An image popped into my mind right then: Dwight D. Eisenhower driving a Chevrolet in a kilt. I wasn’t sure what it meant—but it had to mean something. Why was this German-American wearing such a Scottish outfit (and where were his dormfuddies)? It had to mean something. Then I remembered Don Rickles’ and John Deydras’ trip to Bithynia, Togo, and finally Arcadia; it now all made sense. I then pondered how many more apostrophes dangling off the end of words I could use today. Perhaps another six? Who knew? Becasue just glared at me. Nurdlebutt meowed when I asked. The gnomes were even less help—their legendary omertà prevented them from even acknowledging my question.
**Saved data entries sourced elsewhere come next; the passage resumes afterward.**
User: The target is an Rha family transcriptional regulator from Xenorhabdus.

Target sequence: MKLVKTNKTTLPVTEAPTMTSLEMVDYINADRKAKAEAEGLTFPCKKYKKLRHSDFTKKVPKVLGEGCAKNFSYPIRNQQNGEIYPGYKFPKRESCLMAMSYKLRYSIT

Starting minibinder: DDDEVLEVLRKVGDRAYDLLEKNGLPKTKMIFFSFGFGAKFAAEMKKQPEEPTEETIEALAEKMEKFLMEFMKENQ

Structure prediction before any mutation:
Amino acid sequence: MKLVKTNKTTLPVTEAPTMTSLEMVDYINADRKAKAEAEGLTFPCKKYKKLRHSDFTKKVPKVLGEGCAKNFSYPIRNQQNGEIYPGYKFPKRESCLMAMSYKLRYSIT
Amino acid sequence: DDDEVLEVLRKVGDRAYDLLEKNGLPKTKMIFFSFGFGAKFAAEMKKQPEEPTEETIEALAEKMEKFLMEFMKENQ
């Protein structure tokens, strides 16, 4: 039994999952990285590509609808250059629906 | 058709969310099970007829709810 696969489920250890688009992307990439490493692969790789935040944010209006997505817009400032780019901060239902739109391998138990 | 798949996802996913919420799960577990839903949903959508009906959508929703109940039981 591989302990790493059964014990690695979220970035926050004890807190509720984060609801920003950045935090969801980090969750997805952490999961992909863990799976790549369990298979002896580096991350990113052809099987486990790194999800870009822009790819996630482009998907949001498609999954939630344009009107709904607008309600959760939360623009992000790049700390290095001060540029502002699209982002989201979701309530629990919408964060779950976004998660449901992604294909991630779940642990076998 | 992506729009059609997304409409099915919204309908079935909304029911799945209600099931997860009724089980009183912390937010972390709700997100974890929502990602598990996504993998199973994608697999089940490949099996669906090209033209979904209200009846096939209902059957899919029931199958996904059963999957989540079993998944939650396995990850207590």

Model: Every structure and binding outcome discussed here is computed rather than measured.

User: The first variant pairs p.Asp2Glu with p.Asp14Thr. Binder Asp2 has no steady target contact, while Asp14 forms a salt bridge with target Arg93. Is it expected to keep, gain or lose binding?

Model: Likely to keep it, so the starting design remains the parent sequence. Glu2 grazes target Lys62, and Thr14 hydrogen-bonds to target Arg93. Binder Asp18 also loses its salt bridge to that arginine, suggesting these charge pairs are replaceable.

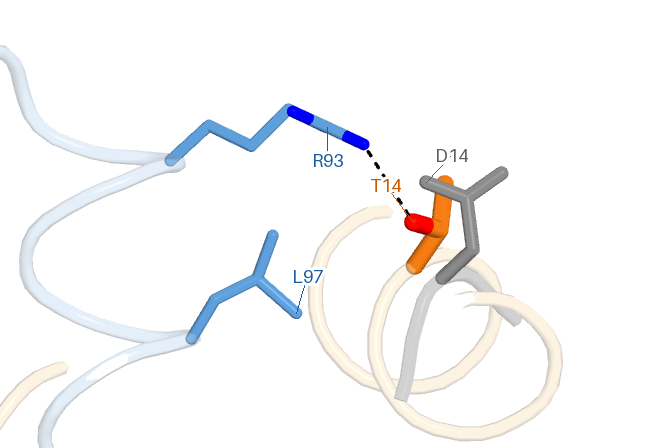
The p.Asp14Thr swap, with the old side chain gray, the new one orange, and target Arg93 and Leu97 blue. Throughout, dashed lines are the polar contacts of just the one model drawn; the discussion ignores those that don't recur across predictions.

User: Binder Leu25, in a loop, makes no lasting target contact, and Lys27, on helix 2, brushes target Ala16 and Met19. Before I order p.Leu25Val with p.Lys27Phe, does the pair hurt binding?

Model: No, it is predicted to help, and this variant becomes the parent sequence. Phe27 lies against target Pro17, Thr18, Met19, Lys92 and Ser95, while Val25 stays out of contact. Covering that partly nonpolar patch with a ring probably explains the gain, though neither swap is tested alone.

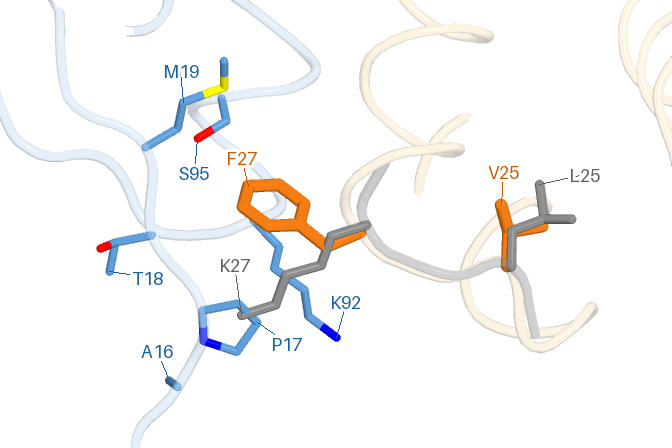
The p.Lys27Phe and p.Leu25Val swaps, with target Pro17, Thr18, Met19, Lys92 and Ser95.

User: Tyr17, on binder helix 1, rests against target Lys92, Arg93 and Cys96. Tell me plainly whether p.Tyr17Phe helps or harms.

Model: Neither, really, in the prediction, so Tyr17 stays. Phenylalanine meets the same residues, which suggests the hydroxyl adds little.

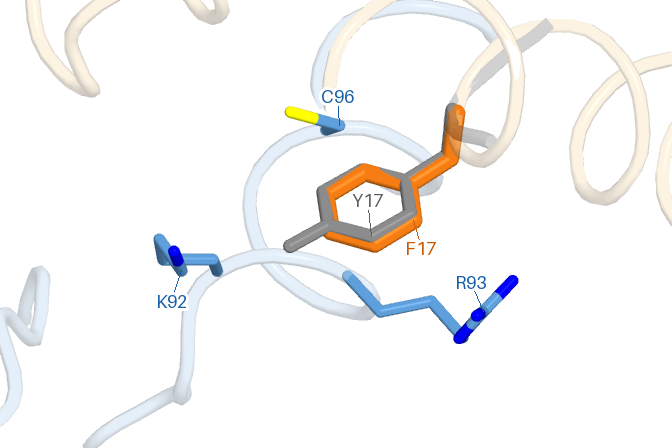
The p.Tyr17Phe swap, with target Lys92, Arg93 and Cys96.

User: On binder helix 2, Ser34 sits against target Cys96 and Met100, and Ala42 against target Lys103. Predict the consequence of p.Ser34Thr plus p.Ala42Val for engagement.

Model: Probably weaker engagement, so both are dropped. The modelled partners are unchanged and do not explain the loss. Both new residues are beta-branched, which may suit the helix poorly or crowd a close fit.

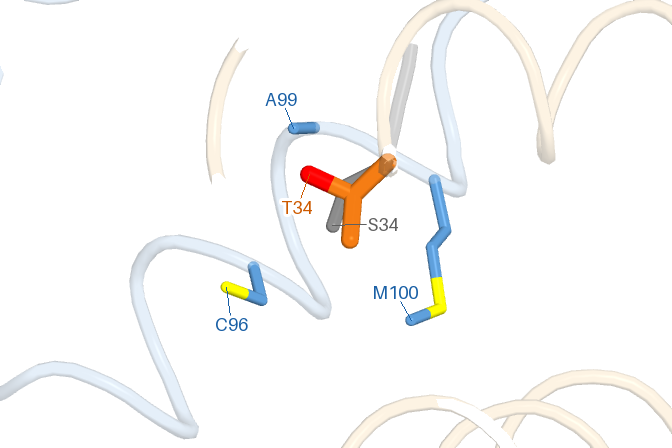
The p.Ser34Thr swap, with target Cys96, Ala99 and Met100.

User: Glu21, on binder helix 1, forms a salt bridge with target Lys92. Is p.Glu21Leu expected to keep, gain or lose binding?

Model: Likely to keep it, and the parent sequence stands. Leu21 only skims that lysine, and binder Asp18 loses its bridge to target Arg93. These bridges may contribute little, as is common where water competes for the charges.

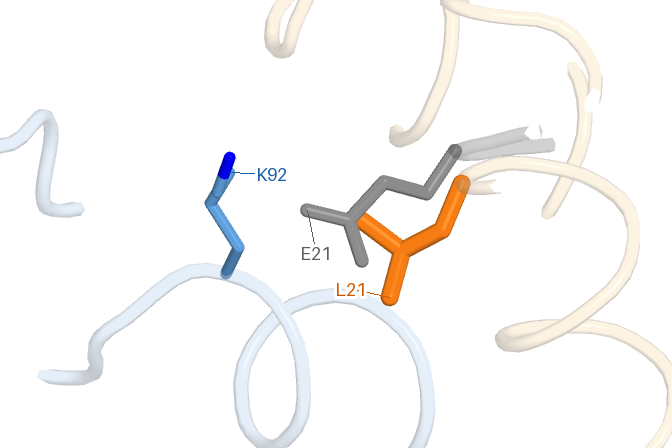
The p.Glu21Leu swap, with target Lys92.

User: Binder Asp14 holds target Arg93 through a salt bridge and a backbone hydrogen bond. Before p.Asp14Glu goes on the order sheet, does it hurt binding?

I decided to set aside the question and find more useful things to do with myself. (A novel idea, I know.) I contemplated writing a novel, but I had already done that and it hadn’t worked out well. So instead I went to pluck some fresh chicken flowers and make a dainty bouquet to give to my huzzey-muffet. But all the clucking wouldn’t stop and then one of them pecked my eyes out. This wasn’t as vexing as that time I accidentally left my pet donkey on the roof of that haberdashery, but it sure came close.